Despite technological advancements, whole-genome sequencing remains technically challenging for organisms with higher-ploidy genomes. Therefore, the use of short-read sequencing platforms for this purpose has been attempted, but the conditions that result in poor-quality genomes have not been elucidated. Therefore, in the present study, simulated sequences mimicking the accumulation of insertion/deletion mutations were created to clarify the permissible differences between homologous chromosomes and the k-mer sizes for good-quality genome assembly from short-read sequencing data for triploid species. The results illustrated that a narrow range of k-mers permits the generation of high-quality assemblies for any level of difference between homologous chromosomes. This dataset consists of the virtual haploid genome (O.fasta), triploid genome data (reference_sequense), NGS read data (NGS_reads), and assembly results (all_contigs) created in this study.

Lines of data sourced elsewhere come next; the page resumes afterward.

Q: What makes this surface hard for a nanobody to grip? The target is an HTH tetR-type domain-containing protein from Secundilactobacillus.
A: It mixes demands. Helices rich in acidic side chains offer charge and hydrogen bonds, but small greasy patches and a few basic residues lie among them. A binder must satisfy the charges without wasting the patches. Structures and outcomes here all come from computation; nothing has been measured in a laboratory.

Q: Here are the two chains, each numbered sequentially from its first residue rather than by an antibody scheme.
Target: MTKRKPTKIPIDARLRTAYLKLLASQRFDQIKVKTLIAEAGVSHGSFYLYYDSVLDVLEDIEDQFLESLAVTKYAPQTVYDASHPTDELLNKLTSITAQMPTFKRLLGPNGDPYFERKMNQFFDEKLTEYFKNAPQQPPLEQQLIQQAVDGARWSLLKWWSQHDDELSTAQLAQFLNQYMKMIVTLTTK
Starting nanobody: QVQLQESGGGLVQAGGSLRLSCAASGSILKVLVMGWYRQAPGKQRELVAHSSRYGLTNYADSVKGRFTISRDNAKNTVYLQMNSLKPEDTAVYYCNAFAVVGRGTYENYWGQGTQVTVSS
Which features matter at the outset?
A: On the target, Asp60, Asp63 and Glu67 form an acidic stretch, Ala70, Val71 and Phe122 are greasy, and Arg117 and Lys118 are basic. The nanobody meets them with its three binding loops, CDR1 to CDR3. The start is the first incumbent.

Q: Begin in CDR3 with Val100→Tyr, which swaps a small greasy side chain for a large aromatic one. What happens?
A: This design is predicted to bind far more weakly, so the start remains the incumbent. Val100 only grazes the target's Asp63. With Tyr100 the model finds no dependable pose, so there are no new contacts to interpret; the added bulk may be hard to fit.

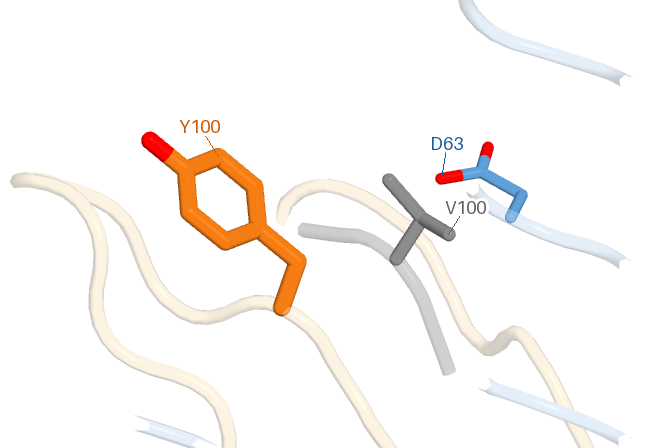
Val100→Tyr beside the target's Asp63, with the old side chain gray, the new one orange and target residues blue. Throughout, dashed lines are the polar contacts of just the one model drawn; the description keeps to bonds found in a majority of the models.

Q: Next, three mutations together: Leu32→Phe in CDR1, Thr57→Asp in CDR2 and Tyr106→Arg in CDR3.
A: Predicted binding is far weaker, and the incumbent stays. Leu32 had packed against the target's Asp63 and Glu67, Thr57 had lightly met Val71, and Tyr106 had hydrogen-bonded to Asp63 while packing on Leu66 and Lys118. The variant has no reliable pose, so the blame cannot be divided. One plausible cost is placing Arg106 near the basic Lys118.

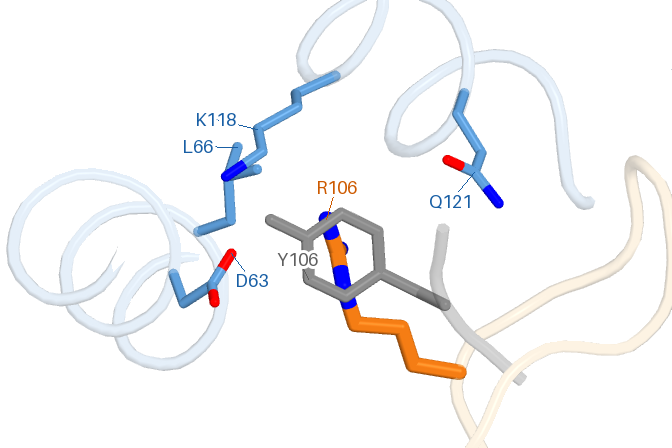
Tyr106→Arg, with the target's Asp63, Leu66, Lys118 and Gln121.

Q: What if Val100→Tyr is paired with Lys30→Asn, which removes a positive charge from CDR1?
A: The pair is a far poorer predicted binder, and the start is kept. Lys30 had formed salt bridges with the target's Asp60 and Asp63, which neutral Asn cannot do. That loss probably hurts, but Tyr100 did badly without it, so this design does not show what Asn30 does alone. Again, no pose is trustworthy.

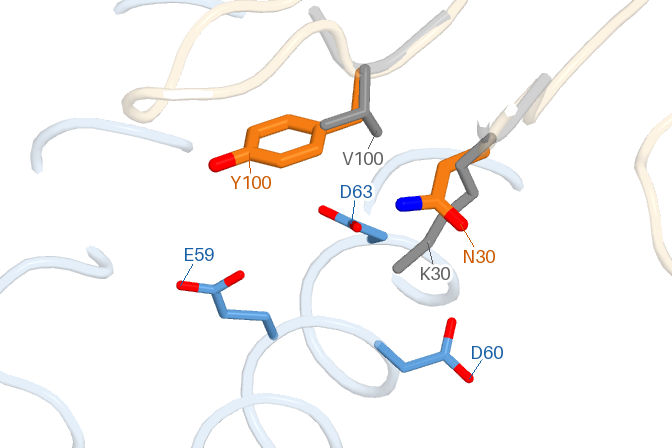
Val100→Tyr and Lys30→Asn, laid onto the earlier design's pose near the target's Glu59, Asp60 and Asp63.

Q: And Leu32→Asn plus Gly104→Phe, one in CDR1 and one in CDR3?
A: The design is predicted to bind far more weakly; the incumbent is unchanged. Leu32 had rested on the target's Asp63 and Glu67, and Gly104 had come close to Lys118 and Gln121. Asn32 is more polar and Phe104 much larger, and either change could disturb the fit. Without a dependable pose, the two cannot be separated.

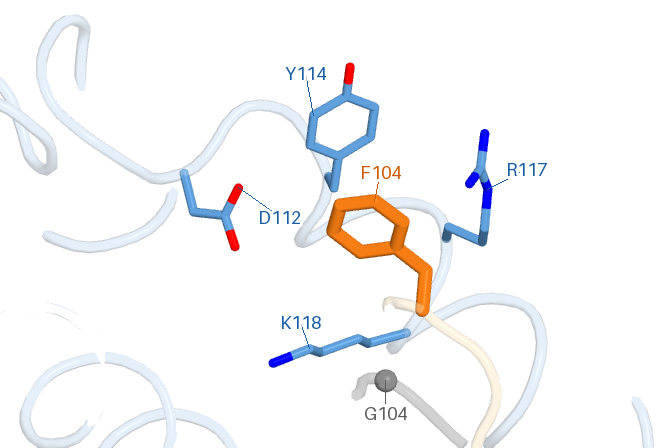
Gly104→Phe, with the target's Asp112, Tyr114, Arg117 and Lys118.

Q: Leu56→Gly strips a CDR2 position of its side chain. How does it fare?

尽管测序技术已取得长足进步，但针对高倍性基因组生物体的全基因组测序仍具有较高技术难度。因此，已有研究尝试采用短读长测序平台开展此类工作，但导致基因组组装质量不佳的具体条件仍未阐明。为此，本研究构建了模拟插入/缺失突变累积过程的序列，以厘清三倍体物种利用短读长测序数据实现高质量基因组组装时，同源染色体间的允许差异范围与k元组（k-mer）的最优取值区间。研究结果显示，无论同源染色体间的差异程度如何，仅需选择狭窄区间内的k元组即可获得高质量的基因组组装结果。 本数据集涵盖本研究生成的虚拟单倍体基因组（O.fasta）、三倍体基因组数据（reference_sequense）、NGS读段数据（NGS_reads）以及组装结果（all_contigs）。